BEGIN Provided records

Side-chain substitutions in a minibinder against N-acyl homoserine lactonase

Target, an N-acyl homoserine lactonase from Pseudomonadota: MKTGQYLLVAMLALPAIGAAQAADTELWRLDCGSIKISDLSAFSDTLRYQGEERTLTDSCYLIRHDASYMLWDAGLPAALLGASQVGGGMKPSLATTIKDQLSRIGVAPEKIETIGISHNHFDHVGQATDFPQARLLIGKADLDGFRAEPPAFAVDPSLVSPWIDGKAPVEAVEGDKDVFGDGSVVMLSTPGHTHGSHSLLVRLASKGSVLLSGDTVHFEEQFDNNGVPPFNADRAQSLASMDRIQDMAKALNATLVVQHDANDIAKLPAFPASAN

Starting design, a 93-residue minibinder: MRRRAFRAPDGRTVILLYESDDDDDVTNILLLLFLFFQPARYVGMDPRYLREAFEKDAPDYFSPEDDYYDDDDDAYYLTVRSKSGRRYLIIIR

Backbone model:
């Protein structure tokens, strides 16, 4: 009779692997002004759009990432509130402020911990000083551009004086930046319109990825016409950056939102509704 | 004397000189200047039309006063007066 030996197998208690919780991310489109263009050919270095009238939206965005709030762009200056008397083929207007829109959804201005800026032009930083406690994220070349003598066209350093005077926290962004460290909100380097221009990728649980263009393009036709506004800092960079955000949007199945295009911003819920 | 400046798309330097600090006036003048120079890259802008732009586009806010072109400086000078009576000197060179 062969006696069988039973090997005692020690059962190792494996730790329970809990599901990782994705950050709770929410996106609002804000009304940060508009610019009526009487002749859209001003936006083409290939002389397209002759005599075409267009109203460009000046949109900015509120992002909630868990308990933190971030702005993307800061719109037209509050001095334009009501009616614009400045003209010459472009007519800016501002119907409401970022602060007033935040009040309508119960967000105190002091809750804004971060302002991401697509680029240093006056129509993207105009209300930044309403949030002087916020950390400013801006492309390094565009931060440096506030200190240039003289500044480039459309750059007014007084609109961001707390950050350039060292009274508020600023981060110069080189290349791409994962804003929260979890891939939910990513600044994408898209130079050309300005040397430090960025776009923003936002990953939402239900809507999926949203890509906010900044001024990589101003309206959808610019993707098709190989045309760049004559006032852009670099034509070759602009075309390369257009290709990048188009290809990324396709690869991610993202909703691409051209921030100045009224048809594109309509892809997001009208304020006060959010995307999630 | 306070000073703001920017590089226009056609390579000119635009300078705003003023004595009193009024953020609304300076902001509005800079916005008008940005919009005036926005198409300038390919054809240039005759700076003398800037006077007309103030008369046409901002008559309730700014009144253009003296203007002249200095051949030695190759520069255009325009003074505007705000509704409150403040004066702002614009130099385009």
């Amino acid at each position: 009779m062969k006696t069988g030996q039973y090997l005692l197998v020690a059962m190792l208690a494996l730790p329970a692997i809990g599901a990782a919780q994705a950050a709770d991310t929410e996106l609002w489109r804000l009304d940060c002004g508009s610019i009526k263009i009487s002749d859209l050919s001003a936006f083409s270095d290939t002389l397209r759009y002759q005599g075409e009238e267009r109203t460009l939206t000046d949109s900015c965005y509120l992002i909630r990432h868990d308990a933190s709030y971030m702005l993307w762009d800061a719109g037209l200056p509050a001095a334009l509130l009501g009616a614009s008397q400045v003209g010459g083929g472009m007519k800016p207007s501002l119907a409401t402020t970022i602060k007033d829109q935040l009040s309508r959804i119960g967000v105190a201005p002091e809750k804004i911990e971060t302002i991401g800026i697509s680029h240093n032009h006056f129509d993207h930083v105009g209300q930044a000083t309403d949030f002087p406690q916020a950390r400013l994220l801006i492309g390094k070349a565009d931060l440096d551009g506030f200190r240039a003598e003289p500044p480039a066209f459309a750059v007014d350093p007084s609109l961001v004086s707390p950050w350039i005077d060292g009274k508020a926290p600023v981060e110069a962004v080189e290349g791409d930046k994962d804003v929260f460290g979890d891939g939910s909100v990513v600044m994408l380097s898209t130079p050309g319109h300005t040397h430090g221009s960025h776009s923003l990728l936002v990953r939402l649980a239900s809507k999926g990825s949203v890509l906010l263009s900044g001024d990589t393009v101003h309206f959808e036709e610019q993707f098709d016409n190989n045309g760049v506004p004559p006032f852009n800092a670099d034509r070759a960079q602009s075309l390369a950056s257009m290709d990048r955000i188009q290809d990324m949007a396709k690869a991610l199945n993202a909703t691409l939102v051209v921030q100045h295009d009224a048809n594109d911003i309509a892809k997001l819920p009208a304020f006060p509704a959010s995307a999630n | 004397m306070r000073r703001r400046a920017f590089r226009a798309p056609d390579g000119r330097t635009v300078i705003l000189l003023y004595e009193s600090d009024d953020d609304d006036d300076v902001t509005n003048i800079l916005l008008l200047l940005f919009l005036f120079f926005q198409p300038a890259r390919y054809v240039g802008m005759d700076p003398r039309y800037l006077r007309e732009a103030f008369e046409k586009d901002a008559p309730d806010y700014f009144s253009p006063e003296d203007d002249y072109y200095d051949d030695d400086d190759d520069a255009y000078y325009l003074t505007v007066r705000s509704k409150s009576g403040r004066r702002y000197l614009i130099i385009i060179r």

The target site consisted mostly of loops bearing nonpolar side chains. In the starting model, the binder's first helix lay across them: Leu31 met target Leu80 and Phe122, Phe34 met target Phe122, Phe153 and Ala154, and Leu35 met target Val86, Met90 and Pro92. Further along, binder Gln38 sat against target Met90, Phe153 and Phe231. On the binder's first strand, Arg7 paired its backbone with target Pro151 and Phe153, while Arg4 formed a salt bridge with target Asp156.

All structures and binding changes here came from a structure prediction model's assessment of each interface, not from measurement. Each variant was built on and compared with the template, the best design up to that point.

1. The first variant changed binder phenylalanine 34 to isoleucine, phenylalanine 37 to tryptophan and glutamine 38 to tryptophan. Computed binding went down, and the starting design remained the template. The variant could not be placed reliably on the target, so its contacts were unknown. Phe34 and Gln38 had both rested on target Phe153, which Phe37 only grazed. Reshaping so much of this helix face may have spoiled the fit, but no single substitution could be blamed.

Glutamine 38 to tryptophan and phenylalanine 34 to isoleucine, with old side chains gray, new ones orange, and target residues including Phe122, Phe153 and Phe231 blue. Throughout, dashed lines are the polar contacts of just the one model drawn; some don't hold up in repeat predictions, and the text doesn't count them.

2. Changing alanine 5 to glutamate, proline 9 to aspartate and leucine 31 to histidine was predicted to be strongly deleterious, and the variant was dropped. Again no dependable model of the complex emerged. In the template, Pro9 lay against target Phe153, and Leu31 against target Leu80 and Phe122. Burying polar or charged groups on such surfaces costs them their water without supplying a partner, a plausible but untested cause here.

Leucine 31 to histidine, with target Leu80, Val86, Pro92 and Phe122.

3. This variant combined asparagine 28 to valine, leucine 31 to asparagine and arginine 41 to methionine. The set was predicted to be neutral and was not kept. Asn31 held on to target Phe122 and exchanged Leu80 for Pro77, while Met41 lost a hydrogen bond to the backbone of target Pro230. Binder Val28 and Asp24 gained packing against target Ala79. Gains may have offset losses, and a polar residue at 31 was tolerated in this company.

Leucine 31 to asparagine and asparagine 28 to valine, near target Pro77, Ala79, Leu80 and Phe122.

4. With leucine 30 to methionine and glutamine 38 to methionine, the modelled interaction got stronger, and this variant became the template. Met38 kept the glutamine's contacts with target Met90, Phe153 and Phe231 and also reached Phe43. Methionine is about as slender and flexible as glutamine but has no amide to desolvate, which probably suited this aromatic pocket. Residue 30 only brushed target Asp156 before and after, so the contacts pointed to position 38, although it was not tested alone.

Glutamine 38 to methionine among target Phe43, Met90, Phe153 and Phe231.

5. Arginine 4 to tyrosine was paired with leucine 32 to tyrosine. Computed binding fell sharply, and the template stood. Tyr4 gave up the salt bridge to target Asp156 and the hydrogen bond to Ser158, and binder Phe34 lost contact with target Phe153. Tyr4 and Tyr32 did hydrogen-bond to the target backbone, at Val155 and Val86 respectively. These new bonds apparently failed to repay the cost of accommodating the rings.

END Provided records

Problem to work on:
Where the data above reaches the line holding "1. The first", begin printing, and stop after the line holding "Leucine 31 to histidine, with". Each line must be reproduced exactly, with nothing else added.

Finished exercise:
1. The first variant changed binder phenylalanine 34 to isoleucine, phenylalanine 37 to tryptophan and glutamine 38 to tryptophan. Computed binding went down, and the starting design remained the template. The variant could not be placed reliably on the target, so its contacts were unknown. Phe34 and Gln38 had both rested on target Phe153, which Phe37 only grazed. Reshaping so much of this helix face may have spoiled the fit, but no single substitution could be blamed.

Glutamine 38 to tryptophan and phenylalanine 34 to isoleucine, with old side chains gray, new ones orange, and target residues including Phe122, Phe153 and Phe231 blue. Throughout, dashed lines are the polar contacts of just the one model drawn; some don't hold up in repeat predictions, and the text doesn't count them.

2. Changing alanine 5 to glutamate, proline 9 to aspartate and leucine 31 to histidine was predicted to be strongly deleterious, and the variant was dropped. Again no dependable model of the complex emerged. In the template, Pro9 lay against target Phe153, and Leu31 against target Leu80 and Phe122. Burying polar or charged groups on such surfaces costs them their water without supplying a partner, a plausible but untested cause here.

Leucine 31 to histidine, with target Leu80, Val86, Pro92 and Phe122.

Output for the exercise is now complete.